Here are some of the best ways to strengthen your bones, and stay strong and healthy throughout your life.
- Stop smoking: smoking actually thins the structure of your bones so they become more susceptible to damage. Stopping smoking is one of the best things you can do for your health, and there is now a range of support available.
- Reduce your alcohol intake: Alcohol increases our risk of osteoporosis, long-term. It also increases our risk of falls and therefore our risk of broken bones, so stay well within guidance for alcohol intake.
- Exercise: Your bones are just like your muscles; when you exercise they get denser and stronger. All exercise is incredibly important for bone and overall health, but the best type of exercise for building and maintaining strong bones is weight-bearing exercise. Weight-bearing exercise doesn’t just mean weight training at the gym – it’s any exercise where you work against gravity, including walking, jogging, and just climbing the stairs.
- Follow a bone-healthy diet: bones need a particular set of nutrients to stay healthy, particularly calcium and vitamin D:
- Calcium – the essential mineral that helps create and maintain healthy bones. We can normally get enough calcium from a balanced diet. Foods rich in calcium include dairy foods, soya-based foods like tofu, and bony fish.
- Vitamin D – vitamin D helps the body absorb and use calcium. Foods that contain vitamin D include oily fish, eggs, and fortified foods such as cereals.
We can get some vitamin D from our diets, but our main source of vitamin D is the sun; our skin makes vitamin D when exposed to sunlight. Vitamin D deficiency is very common in areas of the world with low levels of sunlight. People with darker skin and people who routinely cover most of their skin are more prone to vitamin D deficiency, particularly in those less sunny areas. Vitamin D supplements are recommended for most people.

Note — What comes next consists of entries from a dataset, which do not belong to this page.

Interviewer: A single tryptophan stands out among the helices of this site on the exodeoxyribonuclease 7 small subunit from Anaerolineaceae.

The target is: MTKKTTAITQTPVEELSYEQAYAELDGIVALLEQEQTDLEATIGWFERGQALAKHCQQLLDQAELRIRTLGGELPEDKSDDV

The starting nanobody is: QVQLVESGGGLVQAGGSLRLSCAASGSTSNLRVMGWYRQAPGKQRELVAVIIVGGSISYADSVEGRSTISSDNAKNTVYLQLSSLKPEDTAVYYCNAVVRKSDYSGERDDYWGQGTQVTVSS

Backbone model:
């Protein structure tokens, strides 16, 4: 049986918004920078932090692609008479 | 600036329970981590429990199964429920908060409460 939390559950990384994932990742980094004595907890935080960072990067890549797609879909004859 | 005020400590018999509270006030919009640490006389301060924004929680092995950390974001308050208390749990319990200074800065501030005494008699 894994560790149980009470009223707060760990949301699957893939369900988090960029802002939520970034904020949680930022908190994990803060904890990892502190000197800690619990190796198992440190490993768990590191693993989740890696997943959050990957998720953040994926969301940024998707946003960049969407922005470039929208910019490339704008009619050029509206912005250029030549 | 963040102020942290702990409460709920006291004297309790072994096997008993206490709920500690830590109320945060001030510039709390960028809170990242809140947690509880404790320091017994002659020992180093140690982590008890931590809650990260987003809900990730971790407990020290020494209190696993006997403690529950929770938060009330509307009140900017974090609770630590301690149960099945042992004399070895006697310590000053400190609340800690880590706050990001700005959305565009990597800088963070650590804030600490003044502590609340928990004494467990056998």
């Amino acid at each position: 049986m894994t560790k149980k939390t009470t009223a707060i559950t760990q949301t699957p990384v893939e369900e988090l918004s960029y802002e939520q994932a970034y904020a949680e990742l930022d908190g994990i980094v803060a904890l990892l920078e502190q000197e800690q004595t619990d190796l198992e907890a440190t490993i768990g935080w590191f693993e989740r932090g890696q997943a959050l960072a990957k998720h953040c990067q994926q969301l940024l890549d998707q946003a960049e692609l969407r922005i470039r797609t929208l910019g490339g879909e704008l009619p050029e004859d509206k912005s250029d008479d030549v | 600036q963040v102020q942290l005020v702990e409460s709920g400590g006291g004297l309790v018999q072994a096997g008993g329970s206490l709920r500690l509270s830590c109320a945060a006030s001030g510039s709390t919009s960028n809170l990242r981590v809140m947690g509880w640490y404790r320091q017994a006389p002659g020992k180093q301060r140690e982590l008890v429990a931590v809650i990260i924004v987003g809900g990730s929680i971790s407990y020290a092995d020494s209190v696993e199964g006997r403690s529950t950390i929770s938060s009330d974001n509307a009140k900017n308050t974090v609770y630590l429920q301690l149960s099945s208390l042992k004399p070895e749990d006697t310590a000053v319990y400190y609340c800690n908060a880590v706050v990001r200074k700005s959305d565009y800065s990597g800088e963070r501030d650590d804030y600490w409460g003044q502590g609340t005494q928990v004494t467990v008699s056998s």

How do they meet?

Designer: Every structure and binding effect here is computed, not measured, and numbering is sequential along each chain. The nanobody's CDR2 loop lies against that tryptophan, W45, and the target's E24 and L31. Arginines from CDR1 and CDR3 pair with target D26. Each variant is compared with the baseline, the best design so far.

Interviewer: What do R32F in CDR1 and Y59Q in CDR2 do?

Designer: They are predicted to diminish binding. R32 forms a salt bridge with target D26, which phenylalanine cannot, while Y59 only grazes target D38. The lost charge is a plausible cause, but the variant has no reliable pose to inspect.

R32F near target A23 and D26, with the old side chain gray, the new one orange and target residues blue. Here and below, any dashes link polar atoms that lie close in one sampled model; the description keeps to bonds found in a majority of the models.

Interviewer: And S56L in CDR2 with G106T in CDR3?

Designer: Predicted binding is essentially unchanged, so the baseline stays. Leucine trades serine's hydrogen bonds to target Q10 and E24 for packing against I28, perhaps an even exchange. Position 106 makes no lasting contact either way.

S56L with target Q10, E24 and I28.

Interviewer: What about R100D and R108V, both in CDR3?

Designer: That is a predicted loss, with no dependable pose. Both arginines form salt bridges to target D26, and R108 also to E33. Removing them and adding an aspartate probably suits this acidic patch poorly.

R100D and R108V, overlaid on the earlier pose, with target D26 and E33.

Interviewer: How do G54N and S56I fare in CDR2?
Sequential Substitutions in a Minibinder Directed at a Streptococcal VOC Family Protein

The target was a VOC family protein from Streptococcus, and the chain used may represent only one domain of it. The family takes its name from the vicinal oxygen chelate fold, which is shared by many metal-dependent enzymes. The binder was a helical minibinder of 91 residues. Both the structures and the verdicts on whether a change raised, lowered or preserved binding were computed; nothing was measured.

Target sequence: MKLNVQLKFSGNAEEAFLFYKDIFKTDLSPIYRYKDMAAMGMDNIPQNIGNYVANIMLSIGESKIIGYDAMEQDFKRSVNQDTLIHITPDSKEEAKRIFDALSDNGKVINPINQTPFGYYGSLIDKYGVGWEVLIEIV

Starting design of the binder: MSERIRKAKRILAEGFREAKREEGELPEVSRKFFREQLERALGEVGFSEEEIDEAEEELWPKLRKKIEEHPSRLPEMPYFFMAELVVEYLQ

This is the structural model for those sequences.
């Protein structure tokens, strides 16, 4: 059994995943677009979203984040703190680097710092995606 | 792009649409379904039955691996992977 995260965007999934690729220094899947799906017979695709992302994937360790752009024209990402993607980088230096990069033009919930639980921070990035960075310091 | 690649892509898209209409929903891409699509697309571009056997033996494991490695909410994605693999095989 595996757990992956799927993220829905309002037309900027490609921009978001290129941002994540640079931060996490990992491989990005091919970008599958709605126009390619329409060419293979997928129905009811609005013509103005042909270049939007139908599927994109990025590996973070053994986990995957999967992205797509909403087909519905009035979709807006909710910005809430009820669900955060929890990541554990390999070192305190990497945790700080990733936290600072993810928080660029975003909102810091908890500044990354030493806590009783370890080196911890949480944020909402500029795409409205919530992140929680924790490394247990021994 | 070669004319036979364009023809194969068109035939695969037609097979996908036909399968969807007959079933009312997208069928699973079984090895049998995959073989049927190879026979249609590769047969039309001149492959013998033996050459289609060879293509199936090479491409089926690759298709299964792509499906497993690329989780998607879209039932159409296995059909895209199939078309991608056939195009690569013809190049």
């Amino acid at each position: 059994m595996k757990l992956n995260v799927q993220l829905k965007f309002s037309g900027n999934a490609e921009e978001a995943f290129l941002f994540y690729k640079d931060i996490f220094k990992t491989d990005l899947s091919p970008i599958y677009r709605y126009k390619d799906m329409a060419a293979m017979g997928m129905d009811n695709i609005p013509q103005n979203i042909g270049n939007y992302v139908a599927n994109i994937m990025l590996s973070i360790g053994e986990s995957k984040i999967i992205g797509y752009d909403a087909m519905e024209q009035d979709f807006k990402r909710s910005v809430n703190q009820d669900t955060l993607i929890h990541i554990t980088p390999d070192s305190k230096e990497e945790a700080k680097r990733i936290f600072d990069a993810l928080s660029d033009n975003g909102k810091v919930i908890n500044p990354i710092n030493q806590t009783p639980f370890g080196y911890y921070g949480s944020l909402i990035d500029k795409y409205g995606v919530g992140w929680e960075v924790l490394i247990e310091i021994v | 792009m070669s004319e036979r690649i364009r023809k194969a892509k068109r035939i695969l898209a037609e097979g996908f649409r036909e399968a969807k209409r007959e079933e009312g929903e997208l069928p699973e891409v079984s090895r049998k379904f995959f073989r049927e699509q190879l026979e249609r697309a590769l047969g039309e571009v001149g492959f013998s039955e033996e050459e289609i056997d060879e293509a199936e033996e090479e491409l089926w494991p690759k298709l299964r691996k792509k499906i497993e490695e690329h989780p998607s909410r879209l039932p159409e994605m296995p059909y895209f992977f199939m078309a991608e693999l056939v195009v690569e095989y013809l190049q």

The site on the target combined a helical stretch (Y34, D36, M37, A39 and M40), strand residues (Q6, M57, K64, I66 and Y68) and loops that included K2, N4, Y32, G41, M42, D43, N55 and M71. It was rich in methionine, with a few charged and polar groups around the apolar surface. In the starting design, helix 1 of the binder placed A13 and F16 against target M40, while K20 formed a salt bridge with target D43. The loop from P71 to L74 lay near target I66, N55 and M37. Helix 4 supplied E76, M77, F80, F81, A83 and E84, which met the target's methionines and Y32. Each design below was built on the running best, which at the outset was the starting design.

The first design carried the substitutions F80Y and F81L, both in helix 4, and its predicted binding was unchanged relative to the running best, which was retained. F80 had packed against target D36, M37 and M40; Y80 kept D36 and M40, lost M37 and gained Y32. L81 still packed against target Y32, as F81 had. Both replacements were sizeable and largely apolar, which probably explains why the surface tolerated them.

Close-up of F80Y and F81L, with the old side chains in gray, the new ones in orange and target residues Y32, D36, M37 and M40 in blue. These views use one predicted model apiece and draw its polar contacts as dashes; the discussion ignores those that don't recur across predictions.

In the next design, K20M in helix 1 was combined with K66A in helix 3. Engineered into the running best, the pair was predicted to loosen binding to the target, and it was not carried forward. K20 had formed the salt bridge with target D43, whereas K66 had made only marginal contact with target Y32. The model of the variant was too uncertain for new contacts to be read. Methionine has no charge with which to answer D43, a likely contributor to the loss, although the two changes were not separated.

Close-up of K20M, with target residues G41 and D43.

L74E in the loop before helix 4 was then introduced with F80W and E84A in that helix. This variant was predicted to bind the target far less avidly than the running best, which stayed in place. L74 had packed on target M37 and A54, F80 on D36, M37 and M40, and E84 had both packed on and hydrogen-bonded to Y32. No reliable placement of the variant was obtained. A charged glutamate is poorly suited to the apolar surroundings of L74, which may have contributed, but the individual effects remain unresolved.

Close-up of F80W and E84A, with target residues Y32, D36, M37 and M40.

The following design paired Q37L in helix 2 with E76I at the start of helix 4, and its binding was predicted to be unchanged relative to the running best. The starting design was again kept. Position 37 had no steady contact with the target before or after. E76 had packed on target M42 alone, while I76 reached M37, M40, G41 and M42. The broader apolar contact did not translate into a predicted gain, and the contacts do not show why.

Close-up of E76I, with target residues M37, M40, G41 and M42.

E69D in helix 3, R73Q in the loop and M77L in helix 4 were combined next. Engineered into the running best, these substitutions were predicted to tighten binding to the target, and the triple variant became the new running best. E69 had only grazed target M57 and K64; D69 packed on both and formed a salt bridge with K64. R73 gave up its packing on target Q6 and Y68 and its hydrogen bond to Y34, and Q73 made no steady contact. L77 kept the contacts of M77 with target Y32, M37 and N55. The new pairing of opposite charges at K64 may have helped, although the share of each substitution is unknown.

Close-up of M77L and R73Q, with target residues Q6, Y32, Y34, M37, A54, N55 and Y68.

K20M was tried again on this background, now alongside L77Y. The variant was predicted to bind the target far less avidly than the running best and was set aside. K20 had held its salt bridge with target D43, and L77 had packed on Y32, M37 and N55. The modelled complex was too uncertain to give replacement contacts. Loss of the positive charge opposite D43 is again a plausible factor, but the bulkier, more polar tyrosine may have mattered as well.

- Make use of specialist support: if you’re concerned about your risk of osteoporosis, particularly if you’re in an at-risk group, it’s important to get advice and support from specialists. People at risk of osteoporosis should have regular bone density scans, and get advice from specialist orthopaedic services. Orthopaedic specialists can give catered advice on maintaining healthy bones and can refer, assess, diagnose, and treat disorders of the joints and bones.
Expert advice is always available, and it’s important to consult a healthcare professional if you have any serious health concerns.